▶ _Work instructions_: Reproduce the records exactly through the line with "The predicted pose".
--- START ---
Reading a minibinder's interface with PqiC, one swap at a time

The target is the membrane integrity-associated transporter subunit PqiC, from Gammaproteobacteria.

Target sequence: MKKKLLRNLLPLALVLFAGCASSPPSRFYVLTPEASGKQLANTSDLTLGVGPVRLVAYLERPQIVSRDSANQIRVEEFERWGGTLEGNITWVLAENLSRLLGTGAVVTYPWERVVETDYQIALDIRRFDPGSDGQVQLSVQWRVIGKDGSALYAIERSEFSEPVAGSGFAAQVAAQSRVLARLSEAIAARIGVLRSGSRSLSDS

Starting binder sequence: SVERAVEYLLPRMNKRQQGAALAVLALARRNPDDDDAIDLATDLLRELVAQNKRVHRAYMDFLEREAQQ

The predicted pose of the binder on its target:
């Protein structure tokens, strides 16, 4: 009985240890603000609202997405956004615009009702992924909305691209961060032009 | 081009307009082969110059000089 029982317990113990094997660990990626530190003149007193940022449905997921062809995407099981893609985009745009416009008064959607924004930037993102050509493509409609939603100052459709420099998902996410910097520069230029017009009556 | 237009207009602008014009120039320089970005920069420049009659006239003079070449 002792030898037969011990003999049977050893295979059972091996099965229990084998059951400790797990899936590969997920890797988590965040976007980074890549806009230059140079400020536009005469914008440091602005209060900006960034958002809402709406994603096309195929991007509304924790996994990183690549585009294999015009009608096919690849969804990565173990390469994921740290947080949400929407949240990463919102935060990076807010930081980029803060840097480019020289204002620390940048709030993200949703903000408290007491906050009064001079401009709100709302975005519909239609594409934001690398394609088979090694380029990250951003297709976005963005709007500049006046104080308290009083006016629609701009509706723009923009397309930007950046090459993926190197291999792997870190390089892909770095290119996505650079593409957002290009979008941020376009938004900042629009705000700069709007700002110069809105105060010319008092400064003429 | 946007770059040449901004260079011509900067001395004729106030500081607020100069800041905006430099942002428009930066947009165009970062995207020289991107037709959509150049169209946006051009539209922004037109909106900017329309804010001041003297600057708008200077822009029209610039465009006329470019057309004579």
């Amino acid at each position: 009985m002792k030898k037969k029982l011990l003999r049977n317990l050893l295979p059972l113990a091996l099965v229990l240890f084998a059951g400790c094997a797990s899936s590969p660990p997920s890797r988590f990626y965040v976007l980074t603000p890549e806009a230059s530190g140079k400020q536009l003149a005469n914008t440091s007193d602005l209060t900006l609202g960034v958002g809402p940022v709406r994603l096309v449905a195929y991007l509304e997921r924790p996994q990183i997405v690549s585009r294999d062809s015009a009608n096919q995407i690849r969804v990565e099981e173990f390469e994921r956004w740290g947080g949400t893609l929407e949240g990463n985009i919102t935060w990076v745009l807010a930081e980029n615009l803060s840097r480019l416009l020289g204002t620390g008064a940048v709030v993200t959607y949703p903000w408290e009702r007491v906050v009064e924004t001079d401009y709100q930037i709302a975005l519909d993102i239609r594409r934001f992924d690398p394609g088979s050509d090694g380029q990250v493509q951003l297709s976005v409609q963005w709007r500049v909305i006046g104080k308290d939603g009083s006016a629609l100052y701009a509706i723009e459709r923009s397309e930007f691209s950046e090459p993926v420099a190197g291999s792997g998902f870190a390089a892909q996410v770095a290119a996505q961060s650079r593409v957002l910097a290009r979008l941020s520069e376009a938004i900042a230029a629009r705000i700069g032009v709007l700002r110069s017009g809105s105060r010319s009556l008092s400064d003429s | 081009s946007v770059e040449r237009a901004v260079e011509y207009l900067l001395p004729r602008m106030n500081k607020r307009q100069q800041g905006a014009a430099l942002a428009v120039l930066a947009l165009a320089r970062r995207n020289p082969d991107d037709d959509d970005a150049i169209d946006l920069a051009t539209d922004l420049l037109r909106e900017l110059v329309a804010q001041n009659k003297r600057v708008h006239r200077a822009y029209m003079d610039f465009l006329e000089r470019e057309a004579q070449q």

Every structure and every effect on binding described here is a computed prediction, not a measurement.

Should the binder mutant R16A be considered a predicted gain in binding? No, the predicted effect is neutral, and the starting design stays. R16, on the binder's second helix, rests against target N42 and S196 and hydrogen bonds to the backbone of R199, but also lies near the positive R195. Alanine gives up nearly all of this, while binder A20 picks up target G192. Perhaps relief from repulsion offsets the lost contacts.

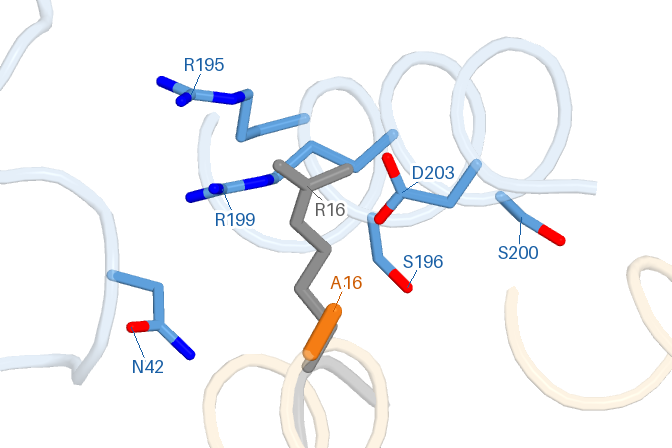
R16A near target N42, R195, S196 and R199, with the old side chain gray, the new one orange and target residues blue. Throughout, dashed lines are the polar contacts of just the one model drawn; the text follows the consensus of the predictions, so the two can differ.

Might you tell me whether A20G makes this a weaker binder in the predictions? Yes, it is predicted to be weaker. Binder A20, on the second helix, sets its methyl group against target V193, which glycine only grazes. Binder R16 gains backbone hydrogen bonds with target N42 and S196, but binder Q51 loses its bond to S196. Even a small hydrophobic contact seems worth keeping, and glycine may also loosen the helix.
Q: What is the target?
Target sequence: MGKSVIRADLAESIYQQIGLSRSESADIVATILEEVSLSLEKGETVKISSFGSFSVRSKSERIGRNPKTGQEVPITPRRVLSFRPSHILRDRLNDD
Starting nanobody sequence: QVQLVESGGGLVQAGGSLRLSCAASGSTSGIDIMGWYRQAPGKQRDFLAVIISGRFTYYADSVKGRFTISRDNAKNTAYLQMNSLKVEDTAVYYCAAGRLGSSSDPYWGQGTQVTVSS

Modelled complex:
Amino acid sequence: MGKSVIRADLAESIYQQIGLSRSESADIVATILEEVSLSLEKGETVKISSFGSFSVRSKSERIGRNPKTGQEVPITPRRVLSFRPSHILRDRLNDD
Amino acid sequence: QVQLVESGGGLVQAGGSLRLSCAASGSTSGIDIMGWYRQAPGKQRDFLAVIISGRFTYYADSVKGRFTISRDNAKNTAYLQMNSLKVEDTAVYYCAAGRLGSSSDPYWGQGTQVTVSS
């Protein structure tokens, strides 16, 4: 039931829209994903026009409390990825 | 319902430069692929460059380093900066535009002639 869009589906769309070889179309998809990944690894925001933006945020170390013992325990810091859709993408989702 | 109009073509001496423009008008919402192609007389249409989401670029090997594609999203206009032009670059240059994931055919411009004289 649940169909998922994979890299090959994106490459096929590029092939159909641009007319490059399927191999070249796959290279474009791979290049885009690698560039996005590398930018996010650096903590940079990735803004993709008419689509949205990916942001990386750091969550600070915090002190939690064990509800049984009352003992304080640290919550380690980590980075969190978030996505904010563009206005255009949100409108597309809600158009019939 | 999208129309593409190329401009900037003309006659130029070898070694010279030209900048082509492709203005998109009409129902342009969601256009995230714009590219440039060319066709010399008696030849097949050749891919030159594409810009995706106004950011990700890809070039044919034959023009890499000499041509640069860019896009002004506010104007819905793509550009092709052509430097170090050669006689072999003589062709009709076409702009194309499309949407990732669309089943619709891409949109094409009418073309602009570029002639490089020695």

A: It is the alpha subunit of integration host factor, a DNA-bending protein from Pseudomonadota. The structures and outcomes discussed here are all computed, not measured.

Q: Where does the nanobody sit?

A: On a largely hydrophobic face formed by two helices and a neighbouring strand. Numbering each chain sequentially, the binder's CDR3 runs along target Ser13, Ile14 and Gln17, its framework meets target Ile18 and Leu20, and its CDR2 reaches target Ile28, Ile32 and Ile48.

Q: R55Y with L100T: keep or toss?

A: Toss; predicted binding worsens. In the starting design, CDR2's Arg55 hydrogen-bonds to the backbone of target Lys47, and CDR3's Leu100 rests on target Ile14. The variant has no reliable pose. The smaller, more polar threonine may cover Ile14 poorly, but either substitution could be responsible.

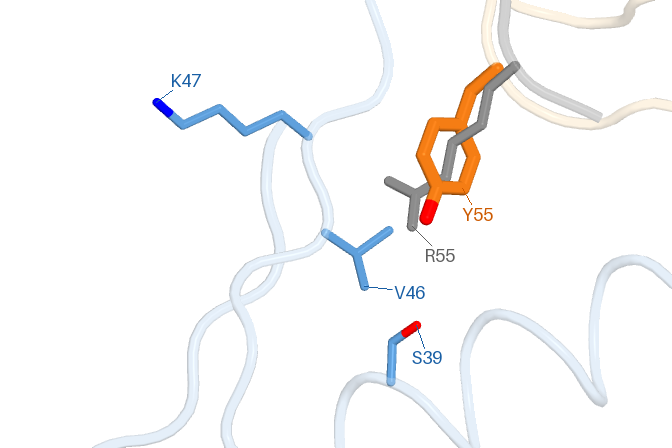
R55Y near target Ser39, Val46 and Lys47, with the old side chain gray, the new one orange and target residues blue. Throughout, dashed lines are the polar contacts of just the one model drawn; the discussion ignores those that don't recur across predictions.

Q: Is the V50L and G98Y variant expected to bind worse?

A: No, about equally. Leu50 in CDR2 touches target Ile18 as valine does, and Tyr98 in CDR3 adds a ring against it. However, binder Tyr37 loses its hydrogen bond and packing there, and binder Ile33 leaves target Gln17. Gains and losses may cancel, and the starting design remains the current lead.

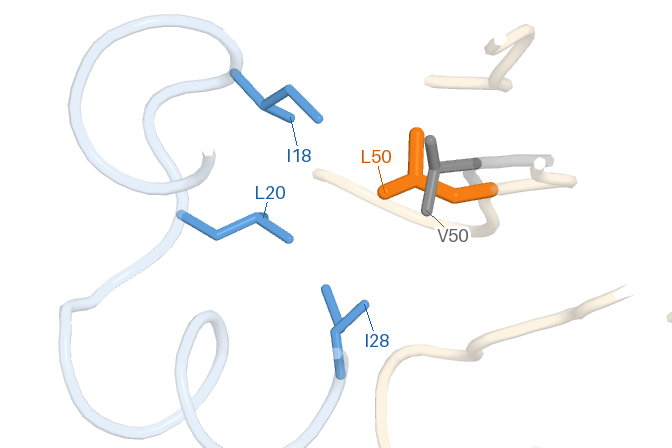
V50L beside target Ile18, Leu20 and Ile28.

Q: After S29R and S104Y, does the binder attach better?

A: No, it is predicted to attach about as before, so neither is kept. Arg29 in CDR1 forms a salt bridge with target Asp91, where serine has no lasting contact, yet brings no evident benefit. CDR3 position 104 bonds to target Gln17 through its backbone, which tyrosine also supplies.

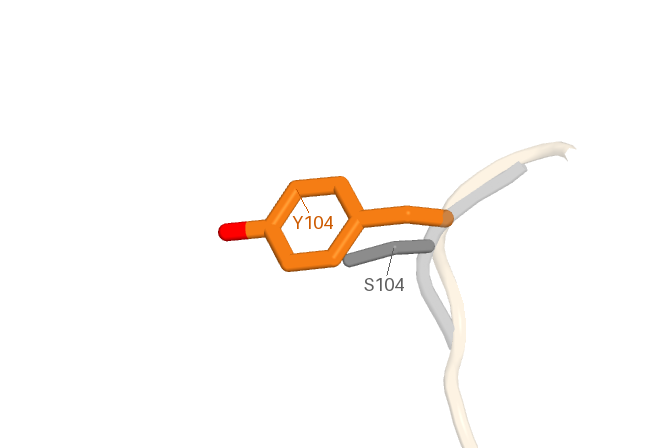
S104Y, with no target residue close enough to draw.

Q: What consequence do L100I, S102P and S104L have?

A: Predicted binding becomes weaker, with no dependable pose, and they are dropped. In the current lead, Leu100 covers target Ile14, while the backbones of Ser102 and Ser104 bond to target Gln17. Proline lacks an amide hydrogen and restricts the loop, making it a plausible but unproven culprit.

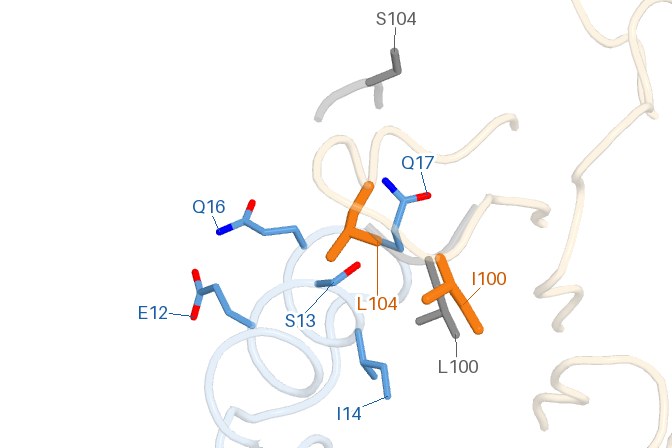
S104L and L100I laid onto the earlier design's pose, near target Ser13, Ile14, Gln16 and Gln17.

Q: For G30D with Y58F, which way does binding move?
--- END ---
▶ _Result of the exercise_:
Reading a minibinder's interface with PqiC, one swap at a time

The target is the membrane integrity-associated transporter subunit PqiC, from Gammaproteobacteria.

Target sequence: MKKKLLRNLLPLALVLFAGCASSPPSRFYVLTPEASGKQLANTSDLTLGVGPVRLVAYLERPQIVSRDSANQIRVEEFERWGGTLEGNITWVLAENLSRLLGTGAVVTYPWERVVETDYQIALDIRRFDPGSDGQVQLSVQWRVIGKDGSALYAIERSEFSEPVAGSGFAAQVAAQSRVLARLSEAIAARIGVLRSGSRSLSDS

Starting binder sequence: SVERAVEYLLPRMNKRQQGAALAVLALARRNPDDDDAIDLATDLLRELVAQNKRVHRAYMDFLEREAQQ

The predicted pose of the binder on its target:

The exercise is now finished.